襟怀坦白,实话实说,字里行间跃然纸上。直截了当的表达不同意见,以实事求是的态度交换意见,这是两位军长互为诤友的真实体现,可见两人的胸襟和品格。
“其后每相见,则每至於争;而一日不见,则又未尝不相思。盖古之所谓益友者如此。”王德泰与周保中的友情可谓良师益友。王德泰在信中写道:“敌人在今夏表现了专打山林队不打人民革命军的策略,而现在敌人却又喊出专打人民革命军,不打山林队的挑拨蛊惑的反动政治口号。这样的奸险政策,敌人在去冬曾得到了相当的效果,许多落后的山林队不敢和人民革命军接近。因为日本专打人民革命军,曾以老四海为首投降,数百人送给日本缴械抹脖子。现在在敦化又有投降的举动,对于这些个不彻底、叛变的部队,我们一定要尽可能的用武力处置他们。当然这些山林队是因为无法过冬,想暂时维持现状,但在客观上是给敌人很大的帮助。”
做为第二军军长,在信中提出武力处置抗日不彻底、有叛变投敌行为的山林队,指出山林队消极抗日是在帮助敌人,用实际斗争经验对第五军的统战工作提出建议和警示,正是益友所为。

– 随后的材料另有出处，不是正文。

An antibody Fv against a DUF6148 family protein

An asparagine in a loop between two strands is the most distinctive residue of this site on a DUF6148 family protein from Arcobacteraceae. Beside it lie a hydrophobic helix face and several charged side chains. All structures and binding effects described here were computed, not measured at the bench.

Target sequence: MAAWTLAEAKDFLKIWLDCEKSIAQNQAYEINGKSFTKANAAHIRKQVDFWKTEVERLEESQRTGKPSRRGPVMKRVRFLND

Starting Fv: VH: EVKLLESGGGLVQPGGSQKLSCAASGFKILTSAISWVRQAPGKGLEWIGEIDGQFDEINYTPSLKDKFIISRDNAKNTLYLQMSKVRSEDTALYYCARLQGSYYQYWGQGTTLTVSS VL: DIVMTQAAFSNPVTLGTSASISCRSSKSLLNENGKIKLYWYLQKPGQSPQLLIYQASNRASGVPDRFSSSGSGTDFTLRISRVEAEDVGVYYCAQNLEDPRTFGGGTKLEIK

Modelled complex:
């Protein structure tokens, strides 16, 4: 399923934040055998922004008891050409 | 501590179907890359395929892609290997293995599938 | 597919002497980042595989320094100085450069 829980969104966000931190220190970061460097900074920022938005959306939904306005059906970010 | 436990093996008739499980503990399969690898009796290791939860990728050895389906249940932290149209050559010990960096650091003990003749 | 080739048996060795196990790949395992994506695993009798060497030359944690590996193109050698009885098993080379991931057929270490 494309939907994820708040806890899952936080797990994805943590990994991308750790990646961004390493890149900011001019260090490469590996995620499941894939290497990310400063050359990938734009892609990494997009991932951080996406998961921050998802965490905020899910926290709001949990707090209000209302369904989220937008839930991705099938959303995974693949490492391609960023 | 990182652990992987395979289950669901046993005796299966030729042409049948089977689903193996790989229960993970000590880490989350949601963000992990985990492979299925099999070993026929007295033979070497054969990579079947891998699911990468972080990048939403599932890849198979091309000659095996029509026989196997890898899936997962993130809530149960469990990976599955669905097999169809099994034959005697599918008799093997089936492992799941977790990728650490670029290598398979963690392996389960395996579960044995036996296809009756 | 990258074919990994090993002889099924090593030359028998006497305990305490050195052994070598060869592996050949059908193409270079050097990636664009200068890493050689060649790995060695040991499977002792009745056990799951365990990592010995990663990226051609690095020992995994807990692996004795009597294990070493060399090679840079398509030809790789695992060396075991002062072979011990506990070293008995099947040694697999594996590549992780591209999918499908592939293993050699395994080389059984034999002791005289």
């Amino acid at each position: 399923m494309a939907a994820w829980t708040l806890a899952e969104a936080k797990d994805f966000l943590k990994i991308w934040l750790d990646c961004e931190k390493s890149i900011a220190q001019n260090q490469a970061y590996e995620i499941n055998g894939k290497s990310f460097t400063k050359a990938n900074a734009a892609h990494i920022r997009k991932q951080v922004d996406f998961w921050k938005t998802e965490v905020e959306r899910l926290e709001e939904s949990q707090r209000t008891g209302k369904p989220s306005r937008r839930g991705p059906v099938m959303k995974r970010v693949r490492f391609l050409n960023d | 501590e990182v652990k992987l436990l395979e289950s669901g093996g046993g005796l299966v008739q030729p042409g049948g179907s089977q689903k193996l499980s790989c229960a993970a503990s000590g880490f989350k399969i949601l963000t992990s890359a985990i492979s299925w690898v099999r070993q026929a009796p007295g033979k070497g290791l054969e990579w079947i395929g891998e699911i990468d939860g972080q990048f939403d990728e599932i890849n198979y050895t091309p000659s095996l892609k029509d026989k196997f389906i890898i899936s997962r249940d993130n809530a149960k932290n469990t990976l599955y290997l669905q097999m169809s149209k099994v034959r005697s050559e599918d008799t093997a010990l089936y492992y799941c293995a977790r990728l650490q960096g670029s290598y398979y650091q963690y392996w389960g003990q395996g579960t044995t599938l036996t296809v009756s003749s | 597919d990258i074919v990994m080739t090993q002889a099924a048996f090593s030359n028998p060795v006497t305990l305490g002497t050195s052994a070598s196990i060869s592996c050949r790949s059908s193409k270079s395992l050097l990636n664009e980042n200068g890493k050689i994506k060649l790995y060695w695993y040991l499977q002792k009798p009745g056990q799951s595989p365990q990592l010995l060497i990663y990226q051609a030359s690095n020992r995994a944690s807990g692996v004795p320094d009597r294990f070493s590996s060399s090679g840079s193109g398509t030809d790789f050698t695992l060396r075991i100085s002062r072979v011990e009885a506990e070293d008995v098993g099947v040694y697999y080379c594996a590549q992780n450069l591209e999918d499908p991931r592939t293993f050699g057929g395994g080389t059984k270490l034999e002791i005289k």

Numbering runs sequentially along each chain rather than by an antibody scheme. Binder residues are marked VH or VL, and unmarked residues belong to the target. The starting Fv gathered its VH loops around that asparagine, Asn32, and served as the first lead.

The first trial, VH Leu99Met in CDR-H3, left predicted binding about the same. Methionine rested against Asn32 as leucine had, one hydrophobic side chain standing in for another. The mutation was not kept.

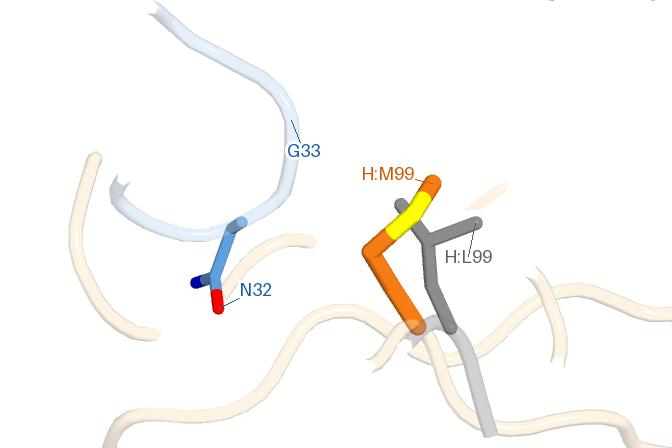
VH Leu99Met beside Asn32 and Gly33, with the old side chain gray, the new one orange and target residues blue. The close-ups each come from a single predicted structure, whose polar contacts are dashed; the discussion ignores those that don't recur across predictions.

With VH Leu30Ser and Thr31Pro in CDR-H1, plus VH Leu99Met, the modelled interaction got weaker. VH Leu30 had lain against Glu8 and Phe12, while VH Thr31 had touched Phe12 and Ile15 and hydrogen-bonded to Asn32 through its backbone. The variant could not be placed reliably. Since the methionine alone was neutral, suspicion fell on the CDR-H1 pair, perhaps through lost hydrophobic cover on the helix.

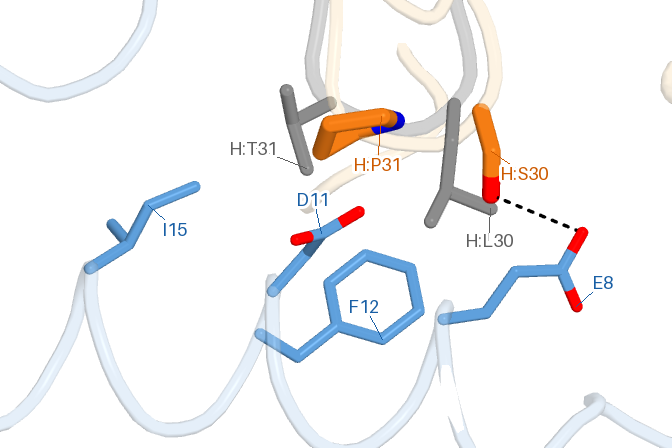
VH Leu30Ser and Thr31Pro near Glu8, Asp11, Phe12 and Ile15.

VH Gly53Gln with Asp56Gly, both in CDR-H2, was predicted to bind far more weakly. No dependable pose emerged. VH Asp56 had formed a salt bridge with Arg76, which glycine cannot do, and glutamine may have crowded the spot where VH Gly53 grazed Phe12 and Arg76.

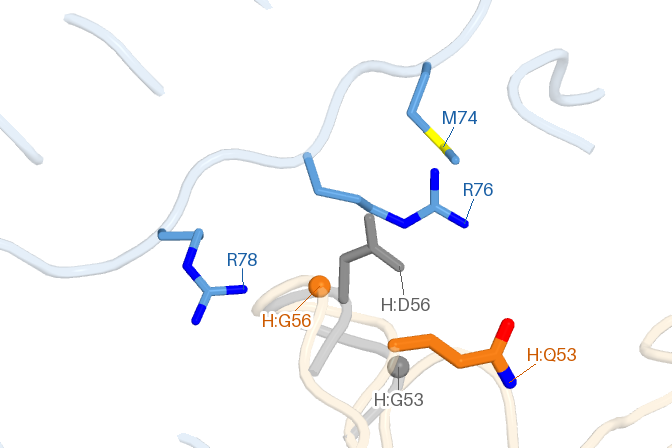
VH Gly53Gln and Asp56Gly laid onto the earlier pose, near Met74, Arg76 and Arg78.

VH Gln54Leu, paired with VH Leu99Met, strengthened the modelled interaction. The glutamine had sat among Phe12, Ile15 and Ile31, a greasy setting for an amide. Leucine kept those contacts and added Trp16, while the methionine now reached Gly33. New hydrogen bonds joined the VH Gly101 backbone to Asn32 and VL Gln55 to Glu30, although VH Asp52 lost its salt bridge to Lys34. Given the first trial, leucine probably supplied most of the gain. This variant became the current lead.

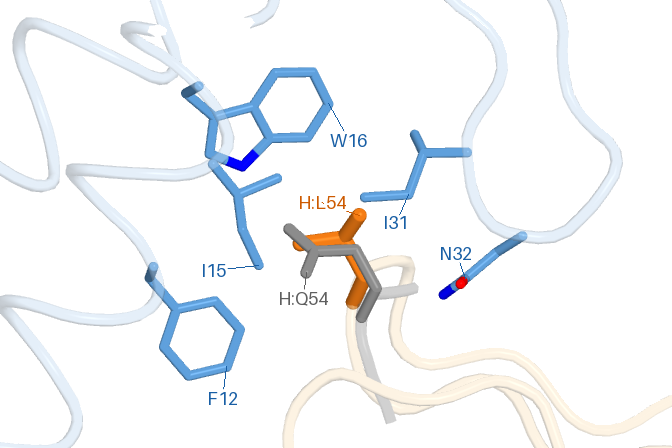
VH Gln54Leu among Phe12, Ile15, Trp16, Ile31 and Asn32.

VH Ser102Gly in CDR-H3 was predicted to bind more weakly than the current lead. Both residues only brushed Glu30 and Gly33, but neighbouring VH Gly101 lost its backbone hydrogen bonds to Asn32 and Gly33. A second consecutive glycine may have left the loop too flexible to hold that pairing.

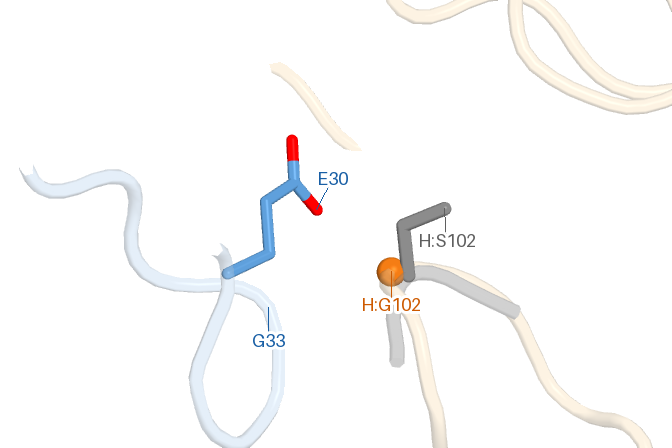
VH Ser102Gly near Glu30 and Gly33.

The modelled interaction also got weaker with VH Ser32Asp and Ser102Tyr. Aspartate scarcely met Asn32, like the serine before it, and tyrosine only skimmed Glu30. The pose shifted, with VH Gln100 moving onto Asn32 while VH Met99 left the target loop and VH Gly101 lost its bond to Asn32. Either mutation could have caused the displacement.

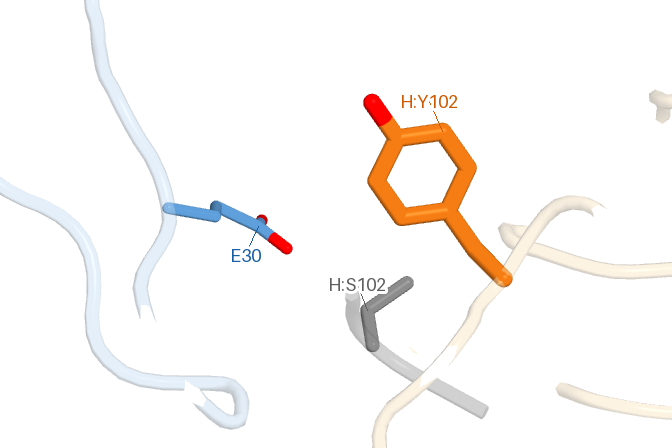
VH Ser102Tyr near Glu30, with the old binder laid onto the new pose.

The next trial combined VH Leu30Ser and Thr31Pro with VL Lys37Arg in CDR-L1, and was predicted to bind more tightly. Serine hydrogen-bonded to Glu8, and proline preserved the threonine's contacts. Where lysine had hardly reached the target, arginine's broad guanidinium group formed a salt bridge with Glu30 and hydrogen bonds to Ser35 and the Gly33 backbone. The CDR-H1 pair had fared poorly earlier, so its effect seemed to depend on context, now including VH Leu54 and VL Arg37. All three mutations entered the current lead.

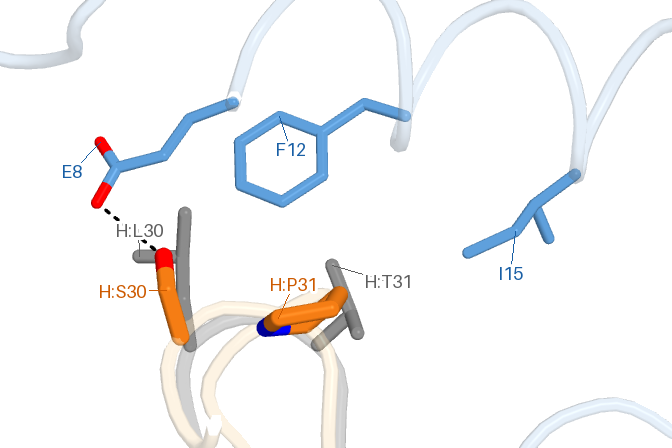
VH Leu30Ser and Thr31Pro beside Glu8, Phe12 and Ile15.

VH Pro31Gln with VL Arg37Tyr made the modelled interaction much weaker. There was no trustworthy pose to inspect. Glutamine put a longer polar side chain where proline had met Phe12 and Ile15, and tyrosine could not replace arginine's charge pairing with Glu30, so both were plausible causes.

“是以青衿必于城阙,议论必于乡校,闻见广则聪明辟,胜友多而学易成。”王德泰与周保中是真正的胜友。王德泰在信中写道:“你来信指了的那些活动地点,在今年大半年中除了汉窑沟外,已经完全活动了。在这些活动范围中,群众表现了热烈的欢迎与拥护,并且都盼我们快快占领安图。”
周保中军长有着丰富的军事知识和斗争经验,信中可见,他指明的二军活动地点是有效的,是有利于二军发展的。王德泰军长是按照周军长的意见率部活动的,得到了群众的欢迎和拥护。互相指点,共同奋斗,不断成长,胜友之间的友情是成全朋友、提高自己,友谊之花愈发鲜艳。
他们是知友,互相了解、情深意切。王德泰在信中写道:“你派来的通信员刘同志来到这边已经过期。你给齐永泉、马经东、常主任等信未经过我们的关系,是刘自己送去的。应叫东满远征队急速回来,以后我们的交通关系更应密切。刘同志回去,已经过期,这应由我负责,与他无关。”